Ryan Paterson, research analyst at Thesis Asset Management, considers himself a “big fan” of smaller US companies for this reason.

“They also have the ability to move faster and navigate more precisely, with fewer layers of management and other potential obstructions that exist in the typical bureaucratic organisation of large-cap companies,” he points out. 

“Investors would be wise to choose an appropriate allocation to small-cap stocks and stick to the allocation for the long term.”

Mark Sherlock, portfolio manager, US SMID (Small and Mid) Cap at Hermes Investment Management, has counted 51 analysts covering technology giant Apple and questions what he, as an investor, can add to that.

“Conversely, at the small- and mid-cap level there’s much more what we would call information inefficiency,” he notes.

In other words, there is much less sell-side coverage. 

“That’s important in building a differentiated portfolio and ultimately in increasing your chances of generating alpha which, of course, is what underlying investors want,” Mr Sherlock adds.

Passive tech exposure

The increasing use of passive products in portfolios is one of the reasons UK investors are disproportionately exposed to US large-cap stocks, whether they mean to be or not.

So, does this mean they are too reliant on the technology behemoths for returns?

Ms Vohora explains: “Most ETFs [exchange-traded funds] are market-cap weighted, meaning that capital invested in passives has generally benefitted large-caps more than small-caps, as already inflated large-caps have grabbed a larger portion of the capital.”

She believes that as interest rates rise and capital becomes more expensive, investors should turn away from the “crowded” passive space and move more money into active strategies, further boosting small-cap returns.
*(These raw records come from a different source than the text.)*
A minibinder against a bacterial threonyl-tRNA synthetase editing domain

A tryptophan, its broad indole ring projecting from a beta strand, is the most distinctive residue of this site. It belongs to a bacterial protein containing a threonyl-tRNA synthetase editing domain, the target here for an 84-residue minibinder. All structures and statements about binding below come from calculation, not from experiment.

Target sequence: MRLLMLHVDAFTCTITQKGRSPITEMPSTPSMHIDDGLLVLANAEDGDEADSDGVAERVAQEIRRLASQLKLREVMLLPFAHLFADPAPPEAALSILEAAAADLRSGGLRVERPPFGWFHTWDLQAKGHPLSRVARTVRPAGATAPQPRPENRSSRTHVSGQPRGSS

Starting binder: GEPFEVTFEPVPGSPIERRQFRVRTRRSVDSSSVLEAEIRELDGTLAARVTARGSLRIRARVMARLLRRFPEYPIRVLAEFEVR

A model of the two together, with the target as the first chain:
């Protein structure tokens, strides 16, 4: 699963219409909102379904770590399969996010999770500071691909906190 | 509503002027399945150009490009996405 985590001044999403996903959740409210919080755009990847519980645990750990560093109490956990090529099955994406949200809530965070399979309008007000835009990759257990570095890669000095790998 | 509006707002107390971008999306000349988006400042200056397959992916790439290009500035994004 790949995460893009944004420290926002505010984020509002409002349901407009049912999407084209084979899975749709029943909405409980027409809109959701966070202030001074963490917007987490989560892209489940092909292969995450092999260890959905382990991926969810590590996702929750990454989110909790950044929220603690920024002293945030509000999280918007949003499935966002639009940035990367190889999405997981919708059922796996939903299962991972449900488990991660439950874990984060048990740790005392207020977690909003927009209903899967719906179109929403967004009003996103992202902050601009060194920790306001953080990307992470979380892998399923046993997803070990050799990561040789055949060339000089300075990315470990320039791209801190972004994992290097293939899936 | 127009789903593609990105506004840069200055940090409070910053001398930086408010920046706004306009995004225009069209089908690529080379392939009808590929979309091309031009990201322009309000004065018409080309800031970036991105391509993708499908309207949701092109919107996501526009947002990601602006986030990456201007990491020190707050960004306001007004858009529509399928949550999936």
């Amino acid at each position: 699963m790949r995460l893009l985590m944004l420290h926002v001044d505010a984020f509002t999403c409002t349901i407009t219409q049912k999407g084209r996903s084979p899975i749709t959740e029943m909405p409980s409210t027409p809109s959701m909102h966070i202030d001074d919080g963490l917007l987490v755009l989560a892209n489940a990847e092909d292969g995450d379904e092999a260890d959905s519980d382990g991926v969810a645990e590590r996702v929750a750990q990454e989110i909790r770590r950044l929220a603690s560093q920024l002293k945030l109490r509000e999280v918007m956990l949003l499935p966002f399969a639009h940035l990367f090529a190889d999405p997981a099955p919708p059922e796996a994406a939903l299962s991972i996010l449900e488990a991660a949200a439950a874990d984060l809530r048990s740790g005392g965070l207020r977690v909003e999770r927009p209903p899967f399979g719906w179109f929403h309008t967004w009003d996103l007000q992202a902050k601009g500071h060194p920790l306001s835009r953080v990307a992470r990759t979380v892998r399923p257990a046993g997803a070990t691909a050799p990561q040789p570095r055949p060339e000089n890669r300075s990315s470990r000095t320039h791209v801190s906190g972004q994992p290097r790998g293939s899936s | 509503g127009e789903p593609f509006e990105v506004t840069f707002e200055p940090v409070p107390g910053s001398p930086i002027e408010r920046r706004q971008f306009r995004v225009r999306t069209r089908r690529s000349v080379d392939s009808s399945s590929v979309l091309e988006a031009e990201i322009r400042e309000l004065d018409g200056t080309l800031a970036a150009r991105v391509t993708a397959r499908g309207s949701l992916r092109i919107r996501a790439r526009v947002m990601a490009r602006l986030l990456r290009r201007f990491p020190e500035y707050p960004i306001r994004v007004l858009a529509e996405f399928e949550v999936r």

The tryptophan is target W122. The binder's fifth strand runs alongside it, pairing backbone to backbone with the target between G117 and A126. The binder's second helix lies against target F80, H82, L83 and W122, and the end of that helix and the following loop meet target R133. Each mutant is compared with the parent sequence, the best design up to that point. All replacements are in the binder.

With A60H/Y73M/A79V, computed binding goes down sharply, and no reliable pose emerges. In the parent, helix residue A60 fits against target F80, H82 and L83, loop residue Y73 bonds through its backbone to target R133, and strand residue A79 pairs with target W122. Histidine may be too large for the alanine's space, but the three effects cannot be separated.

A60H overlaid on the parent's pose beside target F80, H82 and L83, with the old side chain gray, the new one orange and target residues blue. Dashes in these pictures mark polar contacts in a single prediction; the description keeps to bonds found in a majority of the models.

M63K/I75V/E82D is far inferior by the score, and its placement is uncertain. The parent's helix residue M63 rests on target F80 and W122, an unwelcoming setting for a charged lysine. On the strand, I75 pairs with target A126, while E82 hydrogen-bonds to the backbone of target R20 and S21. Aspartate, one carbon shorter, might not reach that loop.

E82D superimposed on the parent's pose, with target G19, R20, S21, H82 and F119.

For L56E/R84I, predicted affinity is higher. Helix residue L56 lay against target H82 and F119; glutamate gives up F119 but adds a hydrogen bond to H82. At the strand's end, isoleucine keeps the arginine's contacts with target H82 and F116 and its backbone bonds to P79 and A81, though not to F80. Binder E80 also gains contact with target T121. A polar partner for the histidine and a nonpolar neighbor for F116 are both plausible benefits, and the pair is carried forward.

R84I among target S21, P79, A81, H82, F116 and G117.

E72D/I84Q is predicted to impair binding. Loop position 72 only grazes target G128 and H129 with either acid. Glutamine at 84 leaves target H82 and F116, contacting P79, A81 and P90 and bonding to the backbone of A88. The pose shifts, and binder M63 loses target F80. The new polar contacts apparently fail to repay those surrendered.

There is an argument for diversification, particularly in small- and mid-cap which can be a fertile hunting ground for an active investor.Mark Sherlock

David Coombs, lead manager of the Rathbone Multi-Asset Portfolio funds, agrees part of the uptick in technology share prices is down to the increasing share of passive cash in the market.

“This is exacerbating the momentum of stock prices, both up and down. But it is only on the margin; the main reason for the rise in technology companies is because of persistently strong earnings growth and the quality of their earnings at a time of relatively modest economic growth. 

“Still, scarce growth does increase the risk that investors pay too much for these companies,” he adds.

Investors have been predicting for years that the share prices of companies like Apple may come down and yet these firms continue to defy expectations.

Mr Sherlock says he is “wary of beating up” the Faang stocks.

“There are some very impressive businesses in there which have made huge inroads and seriously disrupted established business models. Retail, for example, is running scared of the ever more powerful Amazon,” he observes. “So I don’t think it’s as easy as just being able to dismiss them.”

What he does suggest is that incremental investors in any of the tech giants have to believe they will continue to be disruptors.

He reasons: “In which case, clearly it would be a good investment but I think… there is an argument for diversification, particularly in small- and mid-cap which can be a fertile hunting ground for an active investor.”